Stored dataset items:
• • •
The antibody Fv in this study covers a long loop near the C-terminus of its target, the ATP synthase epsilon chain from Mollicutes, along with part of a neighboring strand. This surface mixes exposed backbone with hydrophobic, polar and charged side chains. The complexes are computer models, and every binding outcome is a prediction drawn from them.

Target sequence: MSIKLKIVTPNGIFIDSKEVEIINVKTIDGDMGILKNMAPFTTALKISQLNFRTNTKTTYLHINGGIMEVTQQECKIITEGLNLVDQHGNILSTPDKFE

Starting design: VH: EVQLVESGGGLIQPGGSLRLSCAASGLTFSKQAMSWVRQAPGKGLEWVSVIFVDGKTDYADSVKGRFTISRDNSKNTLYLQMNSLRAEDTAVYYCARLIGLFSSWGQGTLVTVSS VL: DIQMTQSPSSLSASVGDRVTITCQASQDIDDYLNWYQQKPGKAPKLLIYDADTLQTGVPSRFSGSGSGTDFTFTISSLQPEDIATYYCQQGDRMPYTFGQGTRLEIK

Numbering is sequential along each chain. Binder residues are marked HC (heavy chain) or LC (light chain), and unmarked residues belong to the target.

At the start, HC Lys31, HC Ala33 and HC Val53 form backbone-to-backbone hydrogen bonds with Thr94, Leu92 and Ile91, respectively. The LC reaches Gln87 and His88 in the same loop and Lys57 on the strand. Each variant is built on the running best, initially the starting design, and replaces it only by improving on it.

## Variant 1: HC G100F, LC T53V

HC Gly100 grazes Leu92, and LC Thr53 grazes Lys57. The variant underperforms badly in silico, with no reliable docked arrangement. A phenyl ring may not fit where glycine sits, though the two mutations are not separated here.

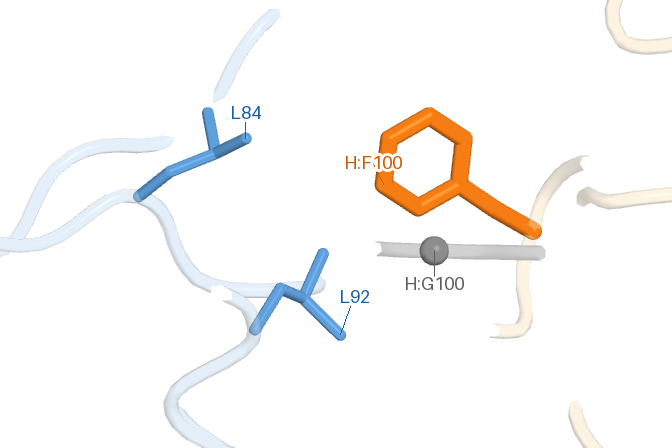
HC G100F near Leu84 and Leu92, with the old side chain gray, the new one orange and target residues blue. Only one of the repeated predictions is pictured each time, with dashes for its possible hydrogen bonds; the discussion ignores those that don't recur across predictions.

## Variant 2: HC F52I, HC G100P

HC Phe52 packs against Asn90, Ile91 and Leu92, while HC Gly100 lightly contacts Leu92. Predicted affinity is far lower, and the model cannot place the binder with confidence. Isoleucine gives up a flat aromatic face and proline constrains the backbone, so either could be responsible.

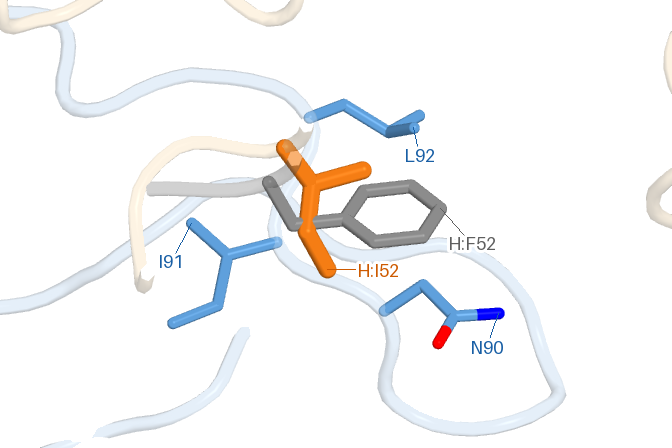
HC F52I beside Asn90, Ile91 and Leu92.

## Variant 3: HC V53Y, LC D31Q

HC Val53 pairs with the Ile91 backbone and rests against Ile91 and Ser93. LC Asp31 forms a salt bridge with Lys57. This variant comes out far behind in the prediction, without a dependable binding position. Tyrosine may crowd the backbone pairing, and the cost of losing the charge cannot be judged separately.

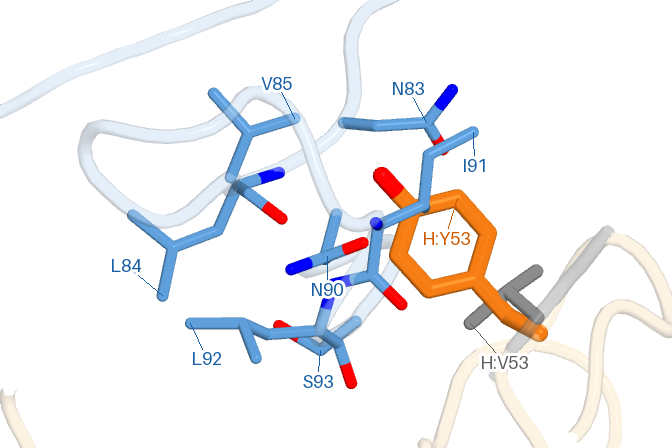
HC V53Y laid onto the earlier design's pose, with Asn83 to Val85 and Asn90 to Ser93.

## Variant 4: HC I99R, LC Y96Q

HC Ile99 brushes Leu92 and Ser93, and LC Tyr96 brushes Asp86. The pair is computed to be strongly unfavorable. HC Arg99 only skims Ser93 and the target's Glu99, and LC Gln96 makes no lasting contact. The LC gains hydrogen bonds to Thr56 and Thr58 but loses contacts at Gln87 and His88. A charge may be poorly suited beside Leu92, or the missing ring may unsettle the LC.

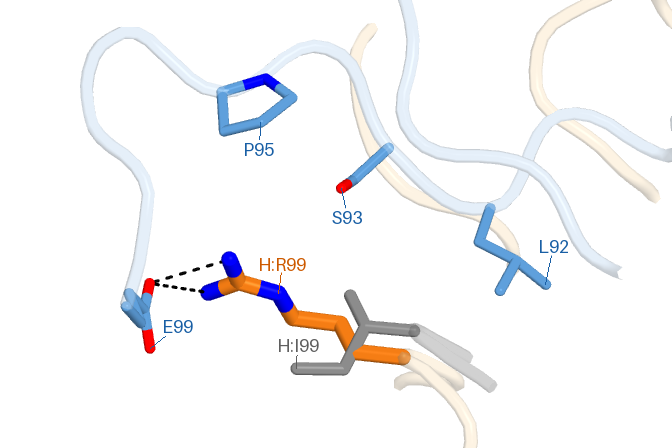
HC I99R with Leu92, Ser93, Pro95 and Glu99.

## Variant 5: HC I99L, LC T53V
• • •
**Assignment:** In the entries above, find the line with "At the start, HC" and the line with "## Variant 4: HC I99R, LC Y96Q". Write out exactly those two lines and every line between them, pictures excluded.

**Task result:**
At the start, HC Lys31, HC Ala33 and HC Val53 form backbone-to-backbone hydrogen bonds with Thr94, Leu92 and Ile91, respectively. The LC reaches Gln87 and His88 in the same loop and Lys57 on the strand. Each variant is built on the running best, initially the starting design, and replaces it only by improving on it.

## Variant 1: HC G100F, LC T53V

HC Gly100 grazes Leu92, and LC Thr53 grazes Lys57. The variant underperforms badly in silico, with no reliable docked arrangement. A phenyl ring may not fit where glycine sits, though the two mutations are not separated here.

HC G100F near Leu84 and Leu92, with the old side chain gray, the new one orange and target residues blue. Only one of the repeated predictions is pictured each time, with dashes for its possible hydrogen bonds; the discussion ignores those that don't recur across predictions.

## Variant 2: HC F52I, HC G100P

HC Phe52 packs against Asn90, Ile91 and Leu92, while HC Gly100 lightly contacts Leu92. Predicted affinity is far lower, and the model cannot place the binder with confidence. Isoleucine gives up a flat aromatic face and proline constrains the backbone, so either could be responsible.

HC F52I beside Asn90, Ile91 and Leu92.

## Variant 3: HC V53Y, LC D31Q

HC Val53 pairs with the Ile91 backbone and rests against Ile91 and Ser93. LC Asp31 forms a salt bridge with Lys57. This variant comes out far behind in the prediction, without a dependable binding position. Tyrosine may crowd the backbone pairing, and the cost of losing the charge cannot be judged separately.

HC V53Y laid onto the earlier design's pose, with Asn83 to Val85 and Asn90 to Ser93.

## Variant 4: HC I99R, LC Y96Q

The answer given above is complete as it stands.